• [Exercise instructions] Return only those lines of the listing in which "last" appears.

────────

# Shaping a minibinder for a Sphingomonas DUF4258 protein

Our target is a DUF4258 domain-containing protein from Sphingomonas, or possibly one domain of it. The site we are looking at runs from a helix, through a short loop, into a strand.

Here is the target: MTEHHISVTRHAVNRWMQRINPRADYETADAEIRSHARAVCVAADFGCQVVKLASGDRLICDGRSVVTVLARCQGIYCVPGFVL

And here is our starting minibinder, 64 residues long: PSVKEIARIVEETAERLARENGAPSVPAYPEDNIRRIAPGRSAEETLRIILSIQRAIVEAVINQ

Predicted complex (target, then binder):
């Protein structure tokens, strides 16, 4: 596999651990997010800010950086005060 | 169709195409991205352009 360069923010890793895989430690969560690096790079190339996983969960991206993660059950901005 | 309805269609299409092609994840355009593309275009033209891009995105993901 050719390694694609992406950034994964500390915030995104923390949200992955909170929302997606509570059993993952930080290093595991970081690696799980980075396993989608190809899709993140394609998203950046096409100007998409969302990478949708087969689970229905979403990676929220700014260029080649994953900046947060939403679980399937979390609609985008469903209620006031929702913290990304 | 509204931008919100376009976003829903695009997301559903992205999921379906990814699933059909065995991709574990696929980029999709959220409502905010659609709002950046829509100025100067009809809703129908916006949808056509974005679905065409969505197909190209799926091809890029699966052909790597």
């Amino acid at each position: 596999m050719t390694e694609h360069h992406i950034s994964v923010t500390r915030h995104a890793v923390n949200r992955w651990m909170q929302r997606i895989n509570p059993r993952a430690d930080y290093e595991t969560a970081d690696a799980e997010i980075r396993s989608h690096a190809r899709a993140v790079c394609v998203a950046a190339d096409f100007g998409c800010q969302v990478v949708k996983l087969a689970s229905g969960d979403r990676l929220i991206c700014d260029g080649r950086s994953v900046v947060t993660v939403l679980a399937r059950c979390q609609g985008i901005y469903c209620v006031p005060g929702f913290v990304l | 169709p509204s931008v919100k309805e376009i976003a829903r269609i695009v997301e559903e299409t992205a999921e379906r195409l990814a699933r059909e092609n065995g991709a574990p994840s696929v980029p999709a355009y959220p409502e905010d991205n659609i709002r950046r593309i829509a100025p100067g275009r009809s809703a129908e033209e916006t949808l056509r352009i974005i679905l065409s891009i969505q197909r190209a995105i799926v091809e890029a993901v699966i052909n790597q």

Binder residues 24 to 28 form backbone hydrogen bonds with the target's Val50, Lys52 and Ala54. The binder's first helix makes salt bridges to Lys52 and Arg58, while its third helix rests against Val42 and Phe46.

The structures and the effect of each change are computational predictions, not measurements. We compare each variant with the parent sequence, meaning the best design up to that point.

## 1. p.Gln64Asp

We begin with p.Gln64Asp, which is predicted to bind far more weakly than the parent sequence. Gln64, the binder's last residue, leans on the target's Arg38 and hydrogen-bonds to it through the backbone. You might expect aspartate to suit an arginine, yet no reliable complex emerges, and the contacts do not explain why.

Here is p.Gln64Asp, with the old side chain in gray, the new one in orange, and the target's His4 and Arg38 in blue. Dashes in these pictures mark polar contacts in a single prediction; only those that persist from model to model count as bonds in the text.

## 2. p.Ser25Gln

────────

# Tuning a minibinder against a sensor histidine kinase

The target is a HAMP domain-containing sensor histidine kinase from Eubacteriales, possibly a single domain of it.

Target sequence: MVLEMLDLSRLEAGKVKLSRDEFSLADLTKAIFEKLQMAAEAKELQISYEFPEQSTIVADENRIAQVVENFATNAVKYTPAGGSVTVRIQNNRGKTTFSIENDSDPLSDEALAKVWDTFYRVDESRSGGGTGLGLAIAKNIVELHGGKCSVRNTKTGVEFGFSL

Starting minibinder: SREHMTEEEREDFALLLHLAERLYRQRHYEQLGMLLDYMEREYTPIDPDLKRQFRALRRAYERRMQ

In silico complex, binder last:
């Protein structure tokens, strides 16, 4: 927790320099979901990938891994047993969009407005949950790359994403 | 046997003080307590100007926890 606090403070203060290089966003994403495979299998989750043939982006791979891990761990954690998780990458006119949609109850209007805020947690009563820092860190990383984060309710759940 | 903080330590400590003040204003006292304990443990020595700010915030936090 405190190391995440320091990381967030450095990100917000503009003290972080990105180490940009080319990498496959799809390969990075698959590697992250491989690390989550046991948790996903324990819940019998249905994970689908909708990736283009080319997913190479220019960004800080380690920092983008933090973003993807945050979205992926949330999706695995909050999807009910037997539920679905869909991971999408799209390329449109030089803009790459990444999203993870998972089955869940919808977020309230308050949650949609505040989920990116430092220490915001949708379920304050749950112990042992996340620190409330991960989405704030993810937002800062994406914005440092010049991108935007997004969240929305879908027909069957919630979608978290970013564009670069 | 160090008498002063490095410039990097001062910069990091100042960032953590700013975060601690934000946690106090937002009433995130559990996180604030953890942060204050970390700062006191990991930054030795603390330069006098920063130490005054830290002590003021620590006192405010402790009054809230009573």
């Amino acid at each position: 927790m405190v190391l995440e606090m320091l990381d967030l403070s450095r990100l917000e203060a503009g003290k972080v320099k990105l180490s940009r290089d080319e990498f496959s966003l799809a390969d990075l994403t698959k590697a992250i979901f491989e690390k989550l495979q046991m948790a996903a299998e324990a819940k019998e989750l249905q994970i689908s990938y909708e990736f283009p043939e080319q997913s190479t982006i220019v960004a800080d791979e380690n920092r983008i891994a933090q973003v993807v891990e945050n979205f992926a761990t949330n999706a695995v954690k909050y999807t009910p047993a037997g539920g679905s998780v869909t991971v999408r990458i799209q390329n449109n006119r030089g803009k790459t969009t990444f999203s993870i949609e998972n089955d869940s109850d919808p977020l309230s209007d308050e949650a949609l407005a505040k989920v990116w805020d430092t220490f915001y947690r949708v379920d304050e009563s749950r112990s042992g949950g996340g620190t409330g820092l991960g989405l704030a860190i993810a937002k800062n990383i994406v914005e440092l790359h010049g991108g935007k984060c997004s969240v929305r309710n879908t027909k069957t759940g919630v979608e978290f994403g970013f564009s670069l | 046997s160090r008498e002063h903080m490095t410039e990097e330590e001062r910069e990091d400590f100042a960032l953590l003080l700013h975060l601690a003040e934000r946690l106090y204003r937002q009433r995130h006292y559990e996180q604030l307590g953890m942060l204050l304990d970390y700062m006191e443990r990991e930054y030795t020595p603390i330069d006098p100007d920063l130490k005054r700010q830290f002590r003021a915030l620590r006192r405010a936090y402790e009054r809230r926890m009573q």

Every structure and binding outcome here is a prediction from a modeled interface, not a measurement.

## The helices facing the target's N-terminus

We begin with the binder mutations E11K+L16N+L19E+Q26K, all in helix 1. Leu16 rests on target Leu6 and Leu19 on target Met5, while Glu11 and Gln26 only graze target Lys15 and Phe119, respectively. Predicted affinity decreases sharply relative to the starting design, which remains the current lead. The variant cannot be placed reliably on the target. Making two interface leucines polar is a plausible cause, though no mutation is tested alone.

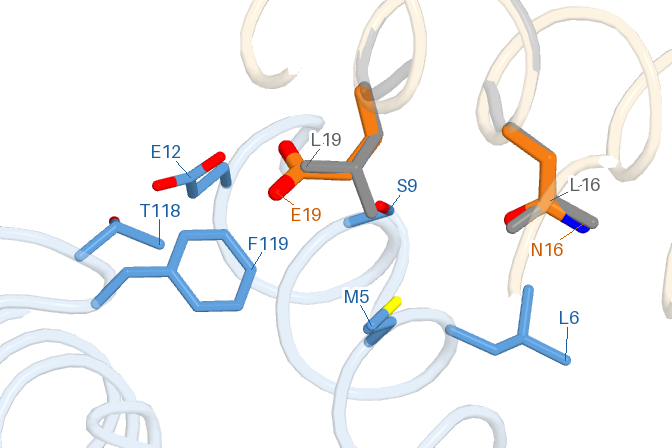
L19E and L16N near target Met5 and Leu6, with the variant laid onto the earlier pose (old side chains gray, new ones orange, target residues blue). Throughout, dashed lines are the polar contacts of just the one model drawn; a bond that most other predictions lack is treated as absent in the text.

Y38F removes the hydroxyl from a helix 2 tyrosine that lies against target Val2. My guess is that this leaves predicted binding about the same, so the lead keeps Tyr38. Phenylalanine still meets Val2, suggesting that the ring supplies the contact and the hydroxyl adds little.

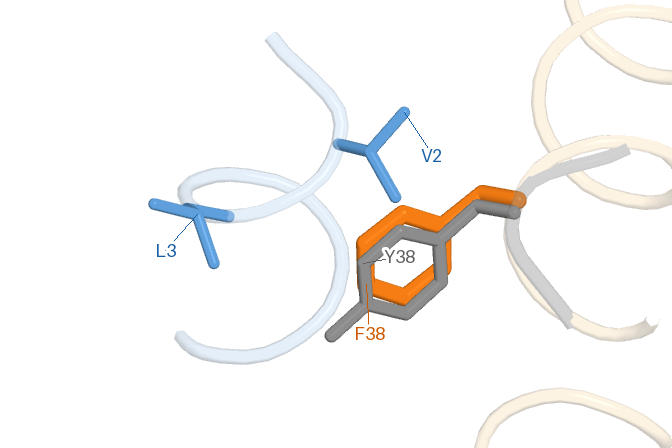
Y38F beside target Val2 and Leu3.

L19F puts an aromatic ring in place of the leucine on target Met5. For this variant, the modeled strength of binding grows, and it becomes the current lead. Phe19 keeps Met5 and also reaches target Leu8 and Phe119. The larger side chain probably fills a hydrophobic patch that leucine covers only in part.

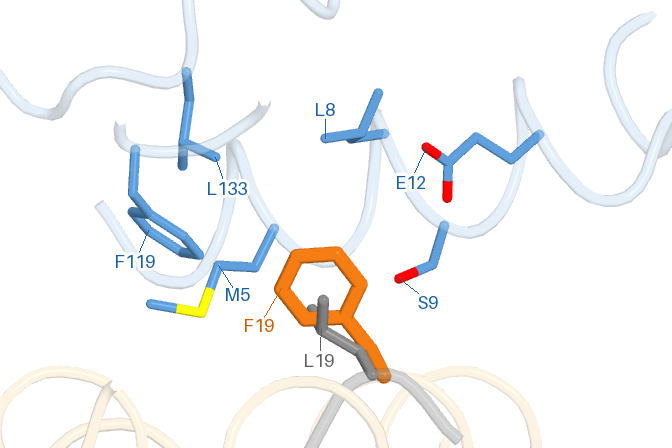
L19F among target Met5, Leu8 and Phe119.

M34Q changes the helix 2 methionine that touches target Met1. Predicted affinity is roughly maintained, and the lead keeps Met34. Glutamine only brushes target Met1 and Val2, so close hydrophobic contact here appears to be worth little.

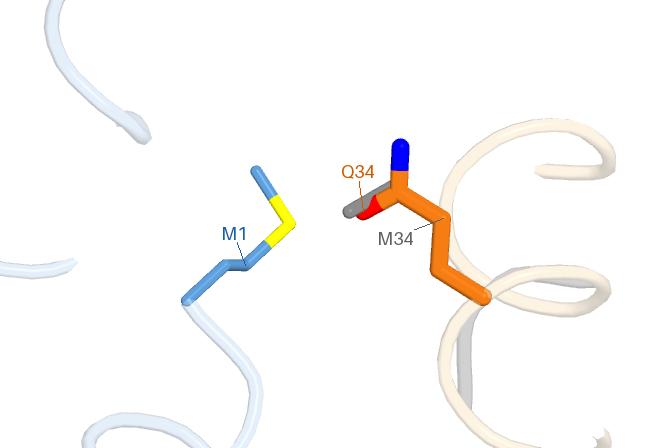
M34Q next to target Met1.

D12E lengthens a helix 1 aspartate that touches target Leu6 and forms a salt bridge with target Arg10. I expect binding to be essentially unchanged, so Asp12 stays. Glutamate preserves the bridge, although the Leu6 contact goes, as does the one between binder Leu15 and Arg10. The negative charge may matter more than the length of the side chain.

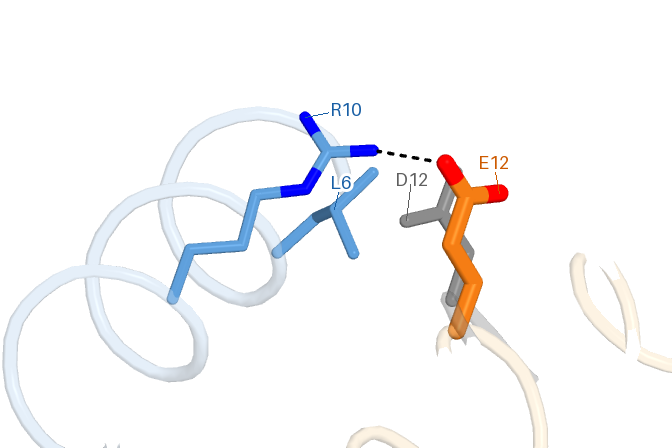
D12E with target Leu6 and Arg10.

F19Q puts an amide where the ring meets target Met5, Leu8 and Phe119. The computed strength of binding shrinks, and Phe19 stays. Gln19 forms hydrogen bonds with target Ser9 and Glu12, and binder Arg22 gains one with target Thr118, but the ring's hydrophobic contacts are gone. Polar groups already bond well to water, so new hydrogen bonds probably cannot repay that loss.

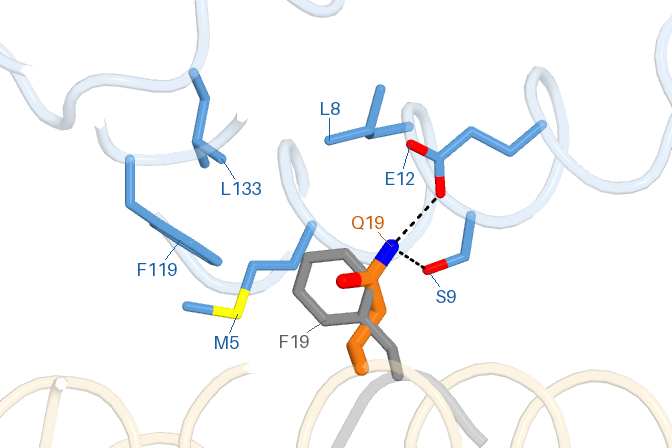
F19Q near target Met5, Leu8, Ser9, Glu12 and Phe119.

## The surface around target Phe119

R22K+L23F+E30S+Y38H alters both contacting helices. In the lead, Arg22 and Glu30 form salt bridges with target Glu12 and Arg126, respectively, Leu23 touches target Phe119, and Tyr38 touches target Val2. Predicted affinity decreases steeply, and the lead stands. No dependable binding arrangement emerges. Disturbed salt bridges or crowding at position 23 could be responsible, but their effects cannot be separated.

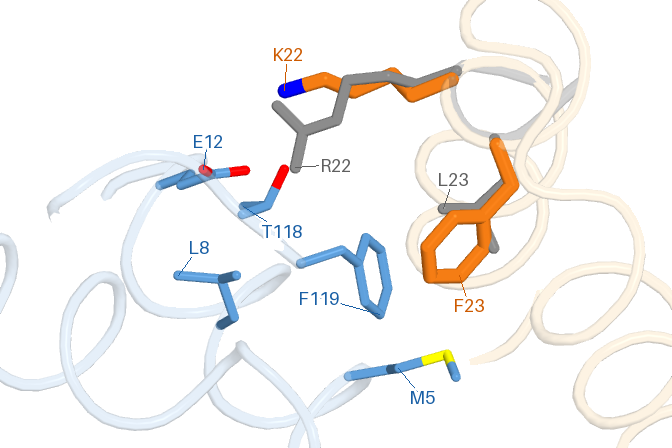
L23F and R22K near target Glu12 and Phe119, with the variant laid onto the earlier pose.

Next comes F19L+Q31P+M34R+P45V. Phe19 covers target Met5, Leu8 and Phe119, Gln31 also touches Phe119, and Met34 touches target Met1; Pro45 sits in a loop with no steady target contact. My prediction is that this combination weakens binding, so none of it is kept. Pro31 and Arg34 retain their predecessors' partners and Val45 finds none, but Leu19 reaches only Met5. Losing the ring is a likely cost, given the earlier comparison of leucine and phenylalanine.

────────

• [Output of the task]
We begin with p.Gln64Asp, which is predicted to bind far more weakly than the parent sequence. Gln64, the binder's last residue, leans on the target's Arg38 and hydrogen-bonds to it through the backbone. You might expect aspartate to suit an arginine, yet no reliable complex emerges, and the contacts do not explain why.
In silico complex, binder last:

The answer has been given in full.